The ACT may be a better choice for you if you struggle with math. All of the math questions on the ACT are multiple choice, meaning you have a chance of guessing correctly even if you can’t come up with the precise answer. You’re also allowed to use a calculator on all of the math questions.
The SAT, on the other hand, has some fill-in-the-blank style math questions -- which could be a nightmare if your strengths lie in other areas. It also only allows the use of a calculator in one of the two math sections. Both of these factors make this section potentially more challenging on the SAT.
One of the biggest differences between the ACT and the SAT is that the ACT includes a science section. While you have the option of taking an SAT Subject Test in science, the basic SAT does not include a science portion. To be fair, the ACT’s science section is intended to measure your critical thinking skills rather than your science knowledge, but it may still be intimidating if science is your weak point.
The presence of a science section is less of a deciding factor if you’re good at science than if you’re bad at it. If you’re confident in your science skills, you can demonstrate that to colleges by taking an SAT Subject Test; the ACT isn’t your only chance to show off your science expertise.
If you’re bad at science-related topics, however, the SAT becomes a more compelling option. You can avoid revealing this weakness by taking the SAT and choosing subject tests that play to your strengths.
The SAT allows you to demonstrate knowledge and capability in subjects not covered through the main portion of the test by taking the SAT Subject Tests. Options here include various foreign languages, world or US history, literature, chemistry, physics, and so on. If you have a strength in one of these areas, this is a great way of showing it to schools.
The ACT does not offer subject tests. This may be good or bad; it means fewer tests to worry about, but may not let you adequately show all your skills.

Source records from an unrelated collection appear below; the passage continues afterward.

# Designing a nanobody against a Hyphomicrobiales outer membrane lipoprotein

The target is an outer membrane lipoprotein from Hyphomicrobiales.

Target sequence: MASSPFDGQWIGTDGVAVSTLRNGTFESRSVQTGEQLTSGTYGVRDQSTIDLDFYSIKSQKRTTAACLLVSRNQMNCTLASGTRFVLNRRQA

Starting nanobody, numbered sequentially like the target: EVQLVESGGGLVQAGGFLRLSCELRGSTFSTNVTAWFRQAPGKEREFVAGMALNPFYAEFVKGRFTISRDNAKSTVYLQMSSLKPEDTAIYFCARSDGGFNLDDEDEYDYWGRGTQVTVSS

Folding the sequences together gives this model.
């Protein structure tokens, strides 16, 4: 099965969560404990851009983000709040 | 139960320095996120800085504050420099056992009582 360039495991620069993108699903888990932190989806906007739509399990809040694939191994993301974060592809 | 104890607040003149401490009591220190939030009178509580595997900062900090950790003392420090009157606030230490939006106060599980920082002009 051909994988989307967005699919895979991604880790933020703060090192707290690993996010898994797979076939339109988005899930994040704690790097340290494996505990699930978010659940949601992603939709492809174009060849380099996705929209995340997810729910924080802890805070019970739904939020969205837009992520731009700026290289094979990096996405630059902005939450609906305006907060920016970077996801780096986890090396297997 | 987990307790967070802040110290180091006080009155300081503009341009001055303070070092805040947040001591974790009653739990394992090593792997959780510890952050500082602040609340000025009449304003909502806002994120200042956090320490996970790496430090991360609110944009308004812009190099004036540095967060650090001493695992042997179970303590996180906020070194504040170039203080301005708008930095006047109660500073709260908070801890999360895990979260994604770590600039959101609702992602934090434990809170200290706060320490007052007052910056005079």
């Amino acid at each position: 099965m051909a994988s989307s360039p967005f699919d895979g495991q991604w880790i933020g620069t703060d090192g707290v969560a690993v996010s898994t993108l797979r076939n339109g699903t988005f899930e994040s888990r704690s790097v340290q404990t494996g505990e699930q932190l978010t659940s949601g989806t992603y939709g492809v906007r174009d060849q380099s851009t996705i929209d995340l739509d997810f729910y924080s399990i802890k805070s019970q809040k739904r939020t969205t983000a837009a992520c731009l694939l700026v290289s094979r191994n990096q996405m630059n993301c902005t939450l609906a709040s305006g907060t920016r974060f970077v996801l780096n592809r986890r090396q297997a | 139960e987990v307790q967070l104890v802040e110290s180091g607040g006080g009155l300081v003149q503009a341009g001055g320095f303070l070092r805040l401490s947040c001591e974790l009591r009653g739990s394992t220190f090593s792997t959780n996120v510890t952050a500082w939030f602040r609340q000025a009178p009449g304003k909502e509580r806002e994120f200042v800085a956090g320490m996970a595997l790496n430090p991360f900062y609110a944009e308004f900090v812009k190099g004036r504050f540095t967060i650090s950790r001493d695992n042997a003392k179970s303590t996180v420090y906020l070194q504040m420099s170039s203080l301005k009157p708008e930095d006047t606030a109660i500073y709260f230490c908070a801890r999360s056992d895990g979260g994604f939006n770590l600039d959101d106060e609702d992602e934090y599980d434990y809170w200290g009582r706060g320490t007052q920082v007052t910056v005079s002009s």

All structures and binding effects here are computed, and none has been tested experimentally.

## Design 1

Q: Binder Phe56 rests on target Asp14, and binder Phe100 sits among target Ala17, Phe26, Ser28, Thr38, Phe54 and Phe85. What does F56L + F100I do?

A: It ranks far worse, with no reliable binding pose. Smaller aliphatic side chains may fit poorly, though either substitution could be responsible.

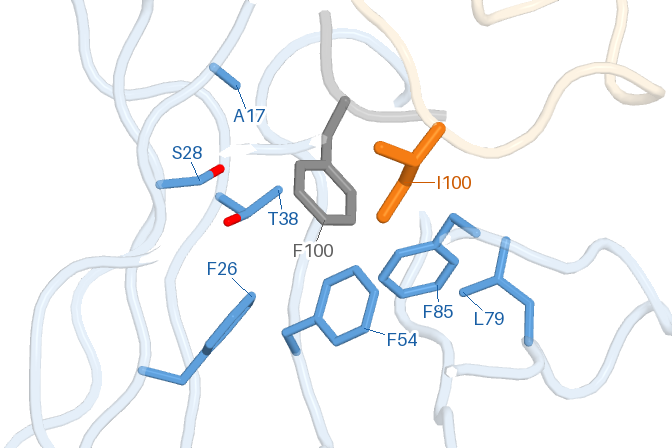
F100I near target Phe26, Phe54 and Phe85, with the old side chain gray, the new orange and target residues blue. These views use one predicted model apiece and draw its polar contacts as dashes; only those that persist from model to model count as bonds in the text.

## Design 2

This isn’t necessarily an either-or choice. Some schools require subject tests even if you opt for the ACT as your primary test. Others waive the subject test requirements if you opted to take the ACT instead of the SAT. Still others will waive the subject test requirements only if you take the optional writing portion of the ACT.
Speed and Timing
The SAT and the ACT are very nearly the same length, at 3:00 and 2:55 respectively. The larger difference is the number of questions; the ACT has quite a few more than the SAT. If you have a hard time focusing for extended periods or do better when you have longer to mull a question over, the ACT may pose a problem in this regard.
The Final Decision
At this point, if you’re still not sure whether to focus on the SAT or the ACT, the best solution is to take a couple of practice tests for each. This will allow you to have some idea of how you might score on the actual test, and reveal which is better suited to your particular strengths.
Another option that may work for you -- though it will take more time and money -- is to simply take both tests. This way you cover all your bases, and can submit the one that has a better result to colleges. Even though this may require both SAT prep and ACT prep, the option to use either score is undoubtedly a benefit.